Data extracted from a collection
--- START ---

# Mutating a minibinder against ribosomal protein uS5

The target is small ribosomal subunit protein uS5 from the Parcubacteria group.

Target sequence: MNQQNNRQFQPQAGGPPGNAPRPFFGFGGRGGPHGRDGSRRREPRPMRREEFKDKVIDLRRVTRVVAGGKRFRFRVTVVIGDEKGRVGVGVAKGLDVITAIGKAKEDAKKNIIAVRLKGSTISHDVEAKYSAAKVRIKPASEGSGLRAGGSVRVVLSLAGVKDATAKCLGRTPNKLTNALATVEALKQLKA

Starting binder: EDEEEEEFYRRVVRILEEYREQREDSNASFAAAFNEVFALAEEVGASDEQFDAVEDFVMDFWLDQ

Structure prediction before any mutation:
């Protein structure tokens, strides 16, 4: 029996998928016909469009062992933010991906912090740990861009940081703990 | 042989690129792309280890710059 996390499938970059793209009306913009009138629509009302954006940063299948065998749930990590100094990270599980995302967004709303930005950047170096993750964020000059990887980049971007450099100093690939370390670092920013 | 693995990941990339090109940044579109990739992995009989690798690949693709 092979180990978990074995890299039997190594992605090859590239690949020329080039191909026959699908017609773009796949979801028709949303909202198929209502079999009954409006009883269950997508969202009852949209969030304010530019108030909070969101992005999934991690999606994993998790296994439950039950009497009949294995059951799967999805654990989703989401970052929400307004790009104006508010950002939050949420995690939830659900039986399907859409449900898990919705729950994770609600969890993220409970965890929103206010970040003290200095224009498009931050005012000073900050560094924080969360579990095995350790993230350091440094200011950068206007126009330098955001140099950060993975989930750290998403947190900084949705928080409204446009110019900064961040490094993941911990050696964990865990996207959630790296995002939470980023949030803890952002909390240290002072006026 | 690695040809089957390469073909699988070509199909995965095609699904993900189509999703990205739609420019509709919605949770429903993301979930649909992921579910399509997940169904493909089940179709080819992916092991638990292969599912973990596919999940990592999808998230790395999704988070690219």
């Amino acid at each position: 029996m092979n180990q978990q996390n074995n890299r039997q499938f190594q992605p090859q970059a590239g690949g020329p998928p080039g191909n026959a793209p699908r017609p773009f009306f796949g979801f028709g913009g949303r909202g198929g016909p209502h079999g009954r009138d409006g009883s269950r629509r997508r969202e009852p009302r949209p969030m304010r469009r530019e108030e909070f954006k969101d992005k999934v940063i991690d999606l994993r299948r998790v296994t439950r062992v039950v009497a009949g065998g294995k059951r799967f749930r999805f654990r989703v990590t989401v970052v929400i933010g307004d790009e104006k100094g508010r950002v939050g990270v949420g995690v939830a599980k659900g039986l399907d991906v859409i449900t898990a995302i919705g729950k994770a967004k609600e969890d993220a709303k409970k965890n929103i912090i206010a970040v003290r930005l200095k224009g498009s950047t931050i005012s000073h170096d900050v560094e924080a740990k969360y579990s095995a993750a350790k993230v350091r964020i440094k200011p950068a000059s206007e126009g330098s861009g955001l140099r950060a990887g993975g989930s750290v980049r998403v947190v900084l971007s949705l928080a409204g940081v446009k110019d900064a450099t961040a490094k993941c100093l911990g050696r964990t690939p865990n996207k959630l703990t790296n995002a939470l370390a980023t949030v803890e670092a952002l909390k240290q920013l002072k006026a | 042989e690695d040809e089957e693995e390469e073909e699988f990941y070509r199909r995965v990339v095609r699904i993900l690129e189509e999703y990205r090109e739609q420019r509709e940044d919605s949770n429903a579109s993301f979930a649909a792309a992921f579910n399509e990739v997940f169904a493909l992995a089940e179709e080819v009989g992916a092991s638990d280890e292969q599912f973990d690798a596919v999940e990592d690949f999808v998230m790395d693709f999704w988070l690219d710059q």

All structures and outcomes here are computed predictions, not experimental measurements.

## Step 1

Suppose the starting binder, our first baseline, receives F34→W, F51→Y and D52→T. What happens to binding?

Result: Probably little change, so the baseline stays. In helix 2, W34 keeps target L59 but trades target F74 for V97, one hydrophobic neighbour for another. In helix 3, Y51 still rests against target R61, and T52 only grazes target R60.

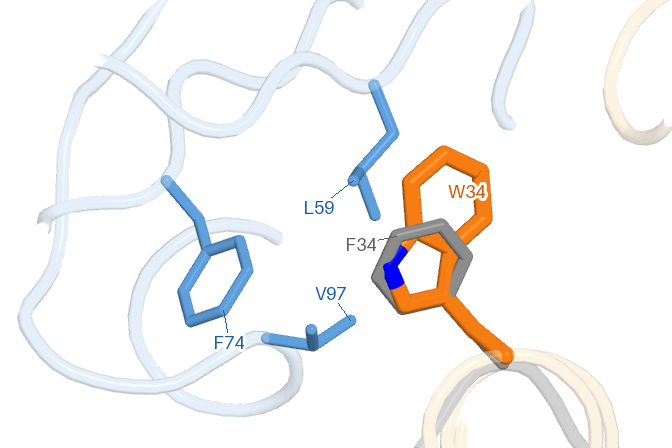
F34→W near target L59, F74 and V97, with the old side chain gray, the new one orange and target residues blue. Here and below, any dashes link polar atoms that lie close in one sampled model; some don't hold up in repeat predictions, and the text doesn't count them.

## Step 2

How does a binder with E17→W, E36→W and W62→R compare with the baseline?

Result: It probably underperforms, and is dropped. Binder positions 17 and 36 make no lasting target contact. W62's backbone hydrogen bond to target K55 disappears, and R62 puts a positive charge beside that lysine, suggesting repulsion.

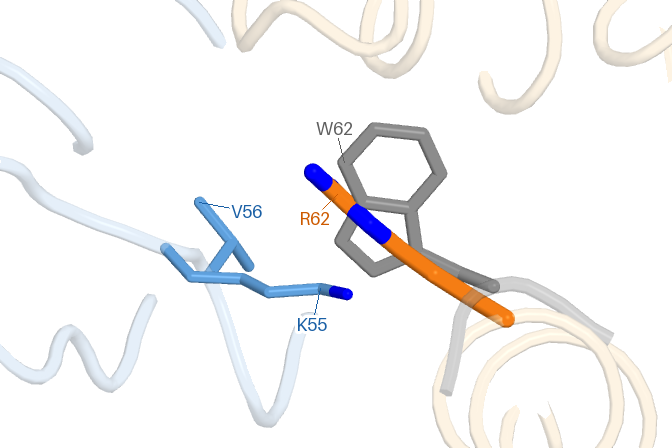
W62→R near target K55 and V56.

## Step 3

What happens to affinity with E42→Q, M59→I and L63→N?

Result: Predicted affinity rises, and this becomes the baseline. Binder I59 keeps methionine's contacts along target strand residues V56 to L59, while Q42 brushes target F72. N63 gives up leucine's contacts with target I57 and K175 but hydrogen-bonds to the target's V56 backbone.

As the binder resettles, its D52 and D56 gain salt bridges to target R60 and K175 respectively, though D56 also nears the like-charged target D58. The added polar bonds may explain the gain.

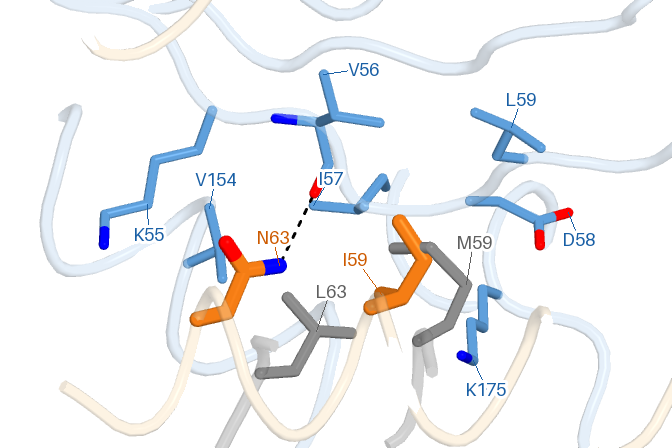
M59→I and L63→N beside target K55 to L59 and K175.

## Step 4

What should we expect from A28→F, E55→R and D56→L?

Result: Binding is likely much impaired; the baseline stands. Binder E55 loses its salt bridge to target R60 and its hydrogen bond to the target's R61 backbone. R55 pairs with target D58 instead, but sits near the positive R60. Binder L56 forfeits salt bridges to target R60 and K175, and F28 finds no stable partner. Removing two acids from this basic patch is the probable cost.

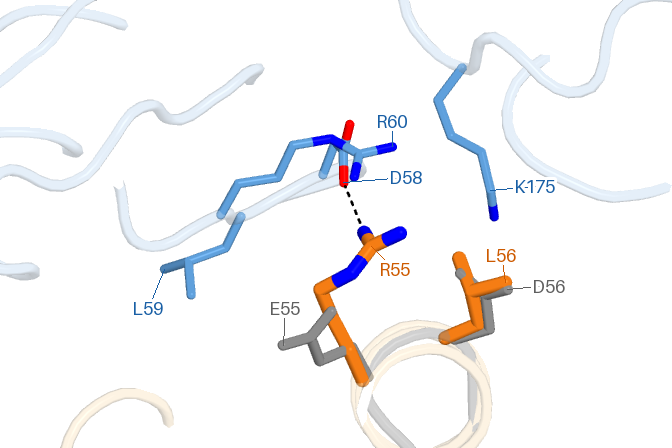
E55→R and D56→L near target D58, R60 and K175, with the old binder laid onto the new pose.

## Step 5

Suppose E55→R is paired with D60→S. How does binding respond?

--- END ---

THE TASK
Please copy out each line in the entries that mentions the string "happens".

YOUR SOLUTION
Suppose the starting binder, our first baseline, receives F34→W, F51→Y and D52→T. What happens to binding?
What happens to affinity with E42→Q, M59→I and L63→N?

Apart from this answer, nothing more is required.